Ableton 9 crashes when project loads

Im in the mixing process of my current track and at the stage i am at know i cannot even get the project to open because it keeps crashing.

I exported all my tracks as 32-bit wav files and made a project out of that. I separated the subs from the bass tracks and made them separate audio tracks. I was using ozone 6 on a bunch of them but my project seams to crash when I have too many instances of ozone up so i started freezing the track when i was done using ozone and replacing the old audio with the audio processed by ozone.

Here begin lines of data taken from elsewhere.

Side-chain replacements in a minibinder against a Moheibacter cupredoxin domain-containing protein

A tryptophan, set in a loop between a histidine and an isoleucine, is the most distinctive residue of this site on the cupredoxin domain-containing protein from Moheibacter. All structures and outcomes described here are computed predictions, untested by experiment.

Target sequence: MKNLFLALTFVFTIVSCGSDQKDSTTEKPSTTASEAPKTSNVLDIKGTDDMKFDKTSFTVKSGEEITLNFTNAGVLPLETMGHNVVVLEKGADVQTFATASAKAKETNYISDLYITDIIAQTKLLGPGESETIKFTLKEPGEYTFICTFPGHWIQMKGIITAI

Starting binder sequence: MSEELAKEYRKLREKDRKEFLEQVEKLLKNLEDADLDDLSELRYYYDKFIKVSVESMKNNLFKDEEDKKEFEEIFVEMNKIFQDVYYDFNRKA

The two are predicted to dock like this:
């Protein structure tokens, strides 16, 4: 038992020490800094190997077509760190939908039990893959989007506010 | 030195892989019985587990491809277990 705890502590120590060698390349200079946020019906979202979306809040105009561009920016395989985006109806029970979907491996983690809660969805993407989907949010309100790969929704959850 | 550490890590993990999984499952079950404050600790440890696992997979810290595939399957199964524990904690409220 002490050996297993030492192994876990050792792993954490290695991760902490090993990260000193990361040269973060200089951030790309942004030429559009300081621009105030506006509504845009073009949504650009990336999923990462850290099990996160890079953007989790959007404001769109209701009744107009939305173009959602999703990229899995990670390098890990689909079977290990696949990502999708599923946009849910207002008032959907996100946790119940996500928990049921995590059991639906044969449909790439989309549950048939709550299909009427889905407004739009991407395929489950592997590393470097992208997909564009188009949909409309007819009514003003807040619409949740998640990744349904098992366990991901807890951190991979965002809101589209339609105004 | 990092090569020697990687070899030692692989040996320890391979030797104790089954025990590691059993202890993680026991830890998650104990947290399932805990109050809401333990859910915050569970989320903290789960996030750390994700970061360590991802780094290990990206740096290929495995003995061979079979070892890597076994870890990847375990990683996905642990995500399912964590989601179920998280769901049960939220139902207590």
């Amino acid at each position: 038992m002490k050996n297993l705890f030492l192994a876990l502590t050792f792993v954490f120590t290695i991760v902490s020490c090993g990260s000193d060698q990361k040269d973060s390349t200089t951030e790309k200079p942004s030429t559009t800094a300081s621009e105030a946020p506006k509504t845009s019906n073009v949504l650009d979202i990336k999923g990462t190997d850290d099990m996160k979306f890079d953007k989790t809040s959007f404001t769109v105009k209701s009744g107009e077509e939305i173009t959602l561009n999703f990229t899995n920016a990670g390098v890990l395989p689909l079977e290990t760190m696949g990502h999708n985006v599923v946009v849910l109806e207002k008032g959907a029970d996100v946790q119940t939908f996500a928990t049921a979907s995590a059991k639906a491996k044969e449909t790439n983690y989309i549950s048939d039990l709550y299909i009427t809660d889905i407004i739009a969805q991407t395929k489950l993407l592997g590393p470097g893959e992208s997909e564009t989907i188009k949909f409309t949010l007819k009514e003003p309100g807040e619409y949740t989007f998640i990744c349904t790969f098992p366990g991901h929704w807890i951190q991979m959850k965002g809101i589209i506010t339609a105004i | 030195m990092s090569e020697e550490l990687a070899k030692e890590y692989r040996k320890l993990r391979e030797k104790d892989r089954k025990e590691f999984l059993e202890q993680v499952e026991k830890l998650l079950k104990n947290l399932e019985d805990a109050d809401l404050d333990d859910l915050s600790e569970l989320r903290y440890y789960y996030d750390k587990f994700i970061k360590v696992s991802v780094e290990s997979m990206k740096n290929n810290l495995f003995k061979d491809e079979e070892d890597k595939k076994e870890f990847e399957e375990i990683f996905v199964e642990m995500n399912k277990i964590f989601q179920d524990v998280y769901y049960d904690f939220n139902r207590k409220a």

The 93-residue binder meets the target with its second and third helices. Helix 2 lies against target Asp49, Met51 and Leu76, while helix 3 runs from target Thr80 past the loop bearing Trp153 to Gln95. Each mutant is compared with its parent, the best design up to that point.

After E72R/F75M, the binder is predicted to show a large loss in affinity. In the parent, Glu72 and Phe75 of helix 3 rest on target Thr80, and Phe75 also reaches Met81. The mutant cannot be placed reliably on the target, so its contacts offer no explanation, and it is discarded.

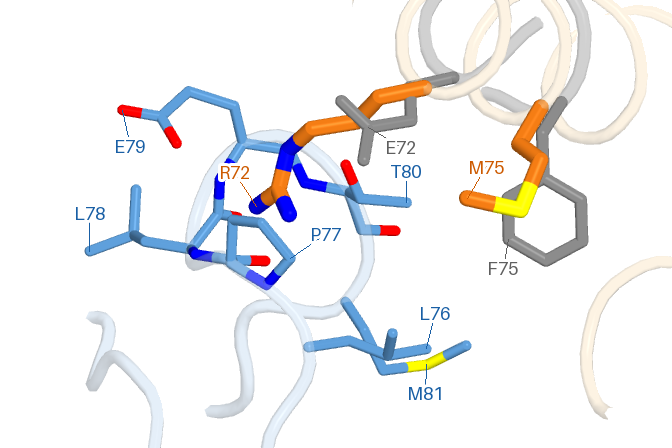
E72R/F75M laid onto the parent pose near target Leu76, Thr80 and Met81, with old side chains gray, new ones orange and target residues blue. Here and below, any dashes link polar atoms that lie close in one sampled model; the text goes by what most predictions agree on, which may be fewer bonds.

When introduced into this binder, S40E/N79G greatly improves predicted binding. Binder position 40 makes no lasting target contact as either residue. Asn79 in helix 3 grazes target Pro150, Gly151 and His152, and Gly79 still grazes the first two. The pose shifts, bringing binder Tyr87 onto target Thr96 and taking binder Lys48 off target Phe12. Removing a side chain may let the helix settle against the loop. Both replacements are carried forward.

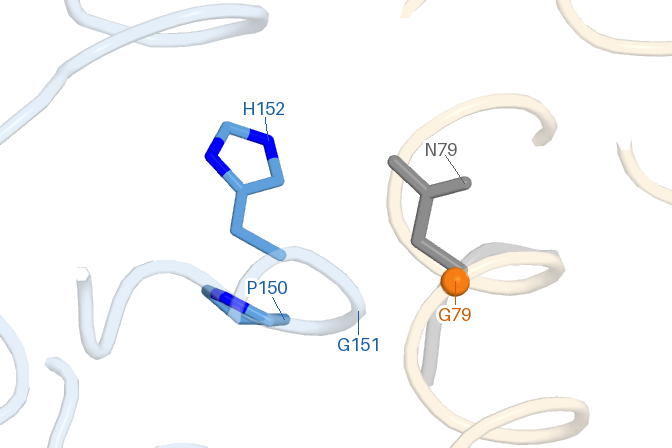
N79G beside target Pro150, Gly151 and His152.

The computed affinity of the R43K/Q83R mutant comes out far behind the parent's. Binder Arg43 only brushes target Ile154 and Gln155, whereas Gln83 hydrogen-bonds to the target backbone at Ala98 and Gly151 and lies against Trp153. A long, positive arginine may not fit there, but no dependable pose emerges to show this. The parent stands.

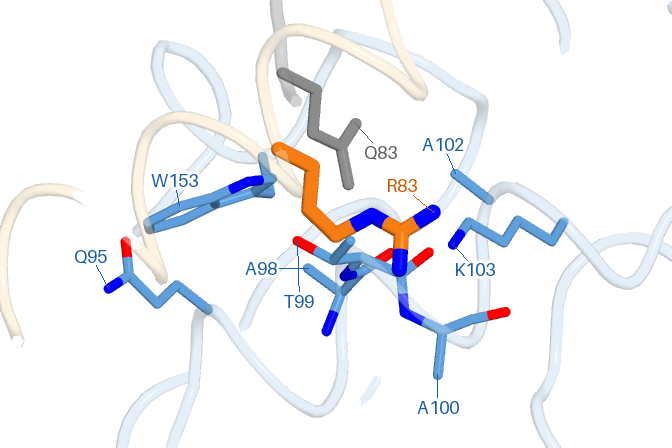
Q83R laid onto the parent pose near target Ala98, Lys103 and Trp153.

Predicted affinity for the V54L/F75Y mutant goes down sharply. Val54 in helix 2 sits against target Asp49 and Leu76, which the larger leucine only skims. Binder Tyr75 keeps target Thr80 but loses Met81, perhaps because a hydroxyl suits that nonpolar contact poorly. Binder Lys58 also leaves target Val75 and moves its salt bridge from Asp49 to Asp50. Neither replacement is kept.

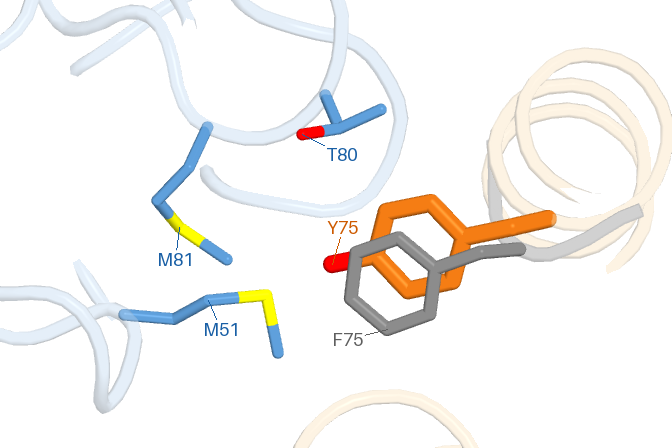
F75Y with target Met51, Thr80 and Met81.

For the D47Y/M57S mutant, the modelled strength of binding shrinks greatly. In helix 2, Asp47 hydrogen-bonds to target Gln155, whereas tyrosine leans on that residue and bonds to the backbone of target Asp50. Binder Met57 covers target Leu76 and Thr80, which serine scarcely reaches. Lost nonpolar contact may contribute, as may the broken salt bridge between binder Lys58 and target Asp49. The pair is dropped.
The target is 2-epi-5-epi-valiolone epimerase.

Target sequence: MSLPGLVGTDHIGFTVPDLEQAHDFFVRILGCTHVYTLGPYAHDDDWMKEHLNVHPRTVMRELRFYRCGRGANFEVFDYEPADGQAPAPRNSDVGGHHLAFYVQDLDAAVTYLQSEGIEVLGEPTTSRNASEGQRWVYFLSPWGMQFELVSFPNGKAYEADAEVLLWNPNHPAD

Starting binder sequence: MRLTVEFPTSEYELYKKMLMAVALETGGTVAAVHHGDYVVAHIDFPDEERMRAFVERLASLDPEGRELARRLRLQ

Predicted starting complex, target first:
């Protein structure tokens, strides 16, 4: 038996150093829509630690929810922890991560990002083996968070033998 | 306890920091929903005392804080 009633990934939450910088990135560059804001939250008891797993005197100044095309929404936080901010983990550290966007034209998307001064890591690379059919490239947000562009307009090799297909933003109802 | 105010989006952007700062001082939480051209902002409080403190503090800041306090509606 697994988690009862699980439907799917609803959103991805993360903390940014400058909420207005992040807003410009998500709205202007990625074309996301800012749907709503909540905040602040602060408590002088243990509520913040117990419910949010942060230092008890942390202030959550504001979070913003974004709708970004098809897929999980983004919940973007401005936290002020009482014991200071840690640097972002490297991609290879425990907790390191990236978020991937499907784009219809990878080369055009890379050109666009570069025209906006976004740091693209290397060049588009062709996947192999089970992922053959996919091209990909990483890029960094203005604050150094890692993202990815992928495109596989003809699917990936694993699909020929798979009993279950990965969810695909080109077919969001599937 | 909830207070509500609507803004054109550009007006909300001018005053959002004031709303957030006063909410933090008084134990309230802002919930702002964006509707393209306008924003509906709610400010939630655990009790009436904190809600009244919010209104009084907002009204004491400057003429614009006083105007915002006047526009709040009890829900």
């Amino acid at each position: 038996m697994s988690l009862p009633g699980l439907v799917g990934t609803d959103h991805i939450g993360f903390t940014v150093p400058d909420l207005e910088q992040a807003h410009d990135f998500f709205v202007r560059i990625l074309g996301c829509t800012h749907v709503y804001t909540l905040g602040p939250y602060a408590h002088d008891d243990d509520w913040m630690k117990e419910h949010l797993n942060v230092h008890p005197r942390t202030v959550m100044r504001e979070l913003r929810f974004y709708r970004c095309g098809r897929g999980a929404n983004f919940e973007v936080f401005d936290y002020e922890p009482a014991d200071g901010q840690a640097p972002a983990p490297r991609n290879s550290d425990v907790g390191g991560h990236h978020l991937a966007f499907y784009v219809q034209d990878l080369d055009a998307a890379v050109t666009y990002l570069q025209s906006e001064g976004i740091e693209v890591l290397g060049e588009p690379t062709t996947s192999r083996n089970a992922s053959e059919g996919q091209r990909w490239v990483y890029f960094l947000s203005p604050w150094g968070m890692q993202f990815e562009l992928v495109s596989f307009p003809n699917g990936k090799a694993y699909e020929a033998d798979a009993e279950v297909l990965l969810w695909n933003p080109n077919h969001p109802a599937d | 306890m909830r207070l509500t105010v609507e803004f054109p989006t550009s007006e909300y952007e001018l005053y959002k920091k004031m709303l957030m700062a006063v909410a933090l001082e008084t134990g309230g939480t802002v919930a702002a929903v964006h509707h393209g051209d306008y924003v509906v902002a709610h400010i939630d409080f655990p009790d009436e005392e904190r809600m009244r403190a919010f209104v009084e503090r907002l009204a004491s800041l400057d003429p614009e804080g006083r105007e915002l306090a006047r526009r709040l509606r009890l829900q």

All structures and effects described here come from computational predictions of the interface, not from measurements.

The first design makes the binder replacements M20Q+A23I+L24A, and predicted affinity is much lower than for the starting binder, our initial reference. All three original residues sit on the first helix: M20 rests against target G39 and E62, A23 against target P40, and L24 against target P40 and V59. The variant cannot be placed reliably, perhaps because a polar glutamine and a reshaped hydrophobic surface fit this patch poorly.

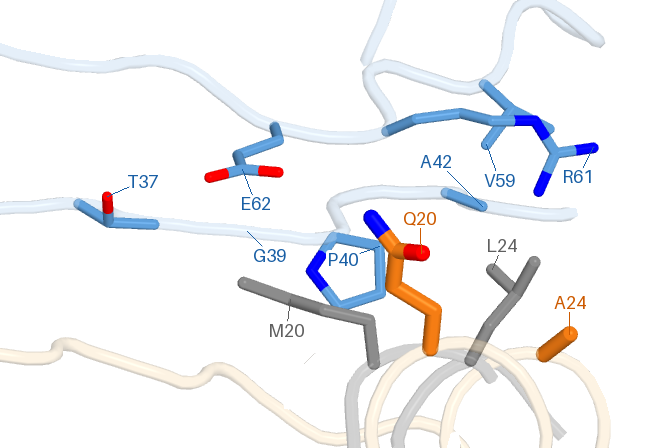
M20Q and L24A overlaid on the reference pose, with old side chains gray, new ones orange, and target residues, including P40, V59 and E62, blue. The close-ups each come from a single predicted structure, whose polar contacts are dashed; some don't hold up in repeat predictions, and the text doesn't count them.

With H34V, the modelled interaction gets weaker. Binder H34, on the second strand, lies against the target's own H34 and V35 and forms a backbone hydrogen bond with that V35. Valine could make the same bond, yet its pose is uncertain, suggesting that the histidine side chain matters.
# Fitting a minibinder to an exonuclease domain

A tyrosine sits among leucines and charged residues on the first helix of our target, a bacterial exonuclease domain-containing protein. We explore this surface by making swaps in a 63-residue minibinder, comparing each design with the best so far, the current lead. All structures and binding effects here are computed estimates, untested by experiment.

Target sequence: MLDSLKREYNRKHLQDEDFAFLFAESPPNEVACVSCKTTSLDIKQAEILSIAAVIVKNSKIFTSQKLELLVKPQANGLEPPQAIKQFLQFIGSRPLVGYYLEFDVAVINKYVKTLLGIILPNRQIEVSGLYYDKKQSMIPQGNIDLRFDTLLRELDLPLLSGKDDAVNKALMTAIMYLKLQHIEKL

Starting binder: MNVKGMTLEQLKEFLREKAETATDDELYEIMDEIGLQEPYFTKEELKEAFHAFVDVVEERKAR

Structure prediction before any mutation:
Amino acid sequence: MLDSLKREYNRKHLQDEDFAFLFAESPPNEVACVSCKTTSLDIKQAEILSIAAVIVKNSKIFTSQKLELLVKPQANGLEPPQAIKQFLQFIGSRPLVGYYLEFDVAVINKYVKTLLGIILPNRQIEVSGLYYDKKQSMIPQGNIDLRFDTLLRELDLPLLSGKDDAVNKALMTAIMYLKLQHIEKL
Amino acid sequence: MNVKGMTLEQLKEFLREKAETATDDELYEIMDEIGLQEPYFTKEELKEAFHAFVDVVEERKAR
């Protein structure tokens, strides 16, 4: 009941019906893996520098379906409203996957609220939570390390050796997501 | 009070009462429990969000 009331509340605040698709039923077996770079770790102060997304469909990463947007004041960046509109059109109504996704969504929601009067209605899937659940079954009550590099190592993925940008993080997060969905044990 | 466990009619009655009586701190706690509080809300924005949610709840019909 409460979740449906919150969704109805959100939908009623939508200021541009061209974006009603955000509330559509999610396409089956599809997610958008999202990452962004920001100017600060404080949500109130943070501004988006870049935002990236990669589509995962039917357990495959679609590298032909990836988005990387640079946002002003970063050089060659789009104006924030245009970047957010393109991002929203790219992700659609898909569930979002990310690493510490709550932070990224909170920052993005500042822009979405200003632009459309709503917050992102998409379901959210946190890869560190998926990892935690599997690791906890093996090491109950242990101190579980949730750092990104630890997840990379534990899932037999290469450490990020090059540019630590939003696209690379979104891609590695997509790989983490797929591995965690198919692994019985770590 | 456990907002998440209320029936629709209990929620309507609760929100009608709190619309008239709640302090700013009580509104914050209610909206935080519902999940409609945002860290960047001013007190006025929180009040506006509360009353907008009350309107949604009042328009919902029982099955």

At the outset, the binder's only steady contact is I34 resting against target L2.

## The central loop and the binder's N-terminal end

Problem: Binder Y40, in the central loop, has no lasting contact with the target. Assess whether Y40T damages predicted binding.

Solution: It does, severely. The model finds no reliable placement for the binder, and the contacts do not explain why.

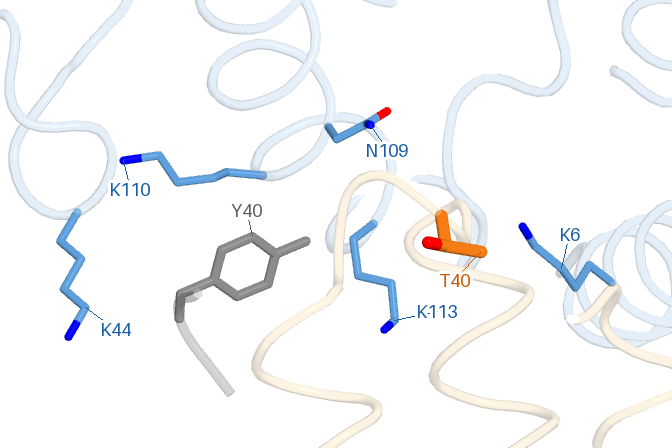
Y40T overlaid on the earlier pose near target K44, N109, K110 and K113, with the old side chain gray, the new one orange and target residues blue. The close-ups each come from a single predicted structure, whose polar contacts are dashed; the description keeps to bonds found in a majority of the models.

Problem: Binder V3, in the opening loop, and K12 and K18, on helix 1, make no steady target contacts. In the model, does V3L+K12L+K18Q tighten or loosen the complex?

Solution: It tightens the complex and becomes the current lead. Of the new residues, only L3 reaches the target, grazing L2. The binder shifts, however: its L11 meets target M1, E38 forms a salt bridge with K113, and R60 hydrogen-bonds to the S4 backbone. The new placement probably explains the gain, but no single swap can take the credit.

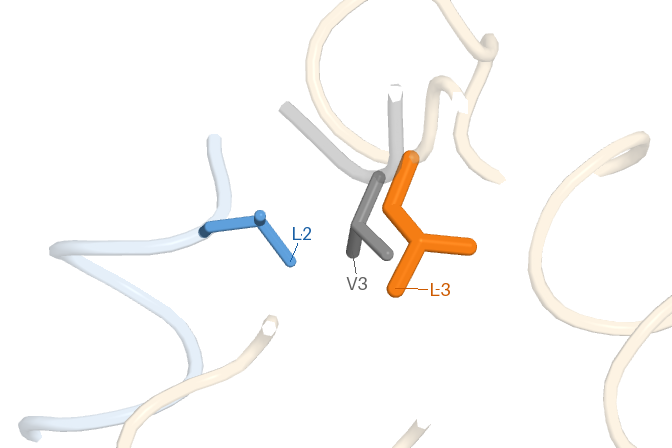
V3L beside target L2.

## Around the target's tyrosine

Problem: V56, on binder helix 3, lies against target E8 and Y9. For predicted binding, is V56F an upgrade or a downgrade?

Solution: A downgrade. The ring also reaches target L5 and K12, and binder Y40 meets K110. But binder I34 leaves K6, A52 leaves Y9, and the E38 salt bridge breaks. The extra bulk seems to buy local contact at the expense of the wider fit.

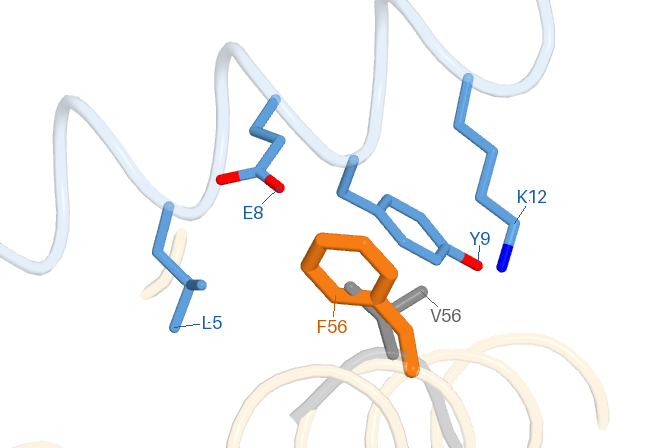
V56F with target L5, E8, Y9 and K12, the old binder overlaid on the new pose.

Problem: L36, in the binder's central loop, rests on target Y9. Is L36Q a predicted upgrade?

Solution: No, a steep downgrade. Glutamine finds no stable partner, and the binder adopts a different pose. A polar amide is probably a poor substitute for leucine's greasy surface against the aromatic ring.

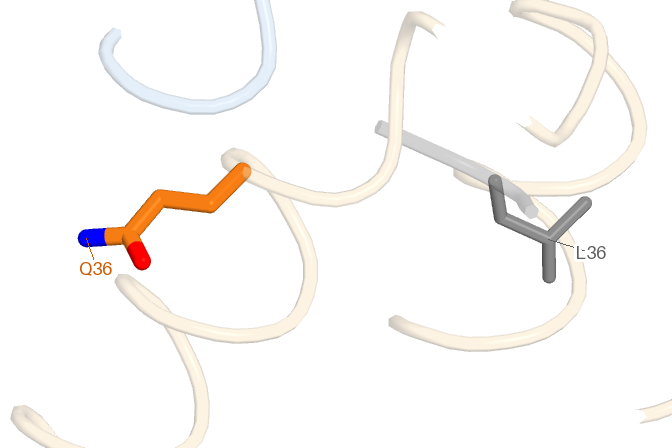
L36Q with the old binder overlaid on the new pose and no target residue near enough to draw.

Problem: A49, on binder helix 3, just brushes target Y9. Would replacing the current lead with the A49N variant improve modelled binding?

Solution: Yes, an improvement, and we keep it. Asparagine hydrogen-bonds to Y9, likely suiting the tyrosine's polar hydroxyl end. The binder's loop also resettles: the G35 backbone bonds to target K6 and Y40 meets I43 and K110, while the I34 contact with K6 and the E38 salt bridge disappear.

I started getting disc overload problems and in an effort to try and make my track playable without anything cutting out because of my lack of disc speed i switched all the audio files to read from ram. Ever since then I cannot open the project. As soon as it starts to open and load it crashes. I have even moved all the vsts out of my folder to make sure it wasnt a plugin making my project crash (which iv had to do for ozone in the past and it worked), but is still crashes without any plugins

Is this because I loaded them into ram or just because i used 32-bit wav files and thats just too much to handle?

sounds like you ran out of RAM, how much have you got? I presume you can still open other projects OK? If you haven’t already tried, rebooting might help as that will free up RAM

i have 8gb. My template project works fine, i havent tried other projects actually. I have restarted the computer too and that didn’t help. luckily I started using splice so i can try to salvage some of my work.

Its not gunna do much for this project but would exporting my stems as 24bit instead of 32 help prevent this from happening again? and if so is that going to lessen the quality somehow?

I don’t know ableton but if the setting to read from RAM/HD is universal (i.e. not project-based) then change it back to read from the HD and you might be able to open the project then (as it will not be trying to load everything into RAM).

Exporting the stems as 24bit will reduce their size thus reducing the amount of RAM required to open them. You probably won’t notice the difference between 24 and 32bit tbf, but if I was you I’d get a better HD and/or more RAM.

luckily with the help of this (https://www.ableton.com/en/help/article/how-to-out-of-memory/) i was able to recover my project since reading from ram is a setting for each audio file and not a global setting. For now i will just have to deal with the skipping.

I know solid state drives read faster and that is probably the best option but not the cheapest and i cannot afford that ATM. Any other cheaper options that you know of i could look into?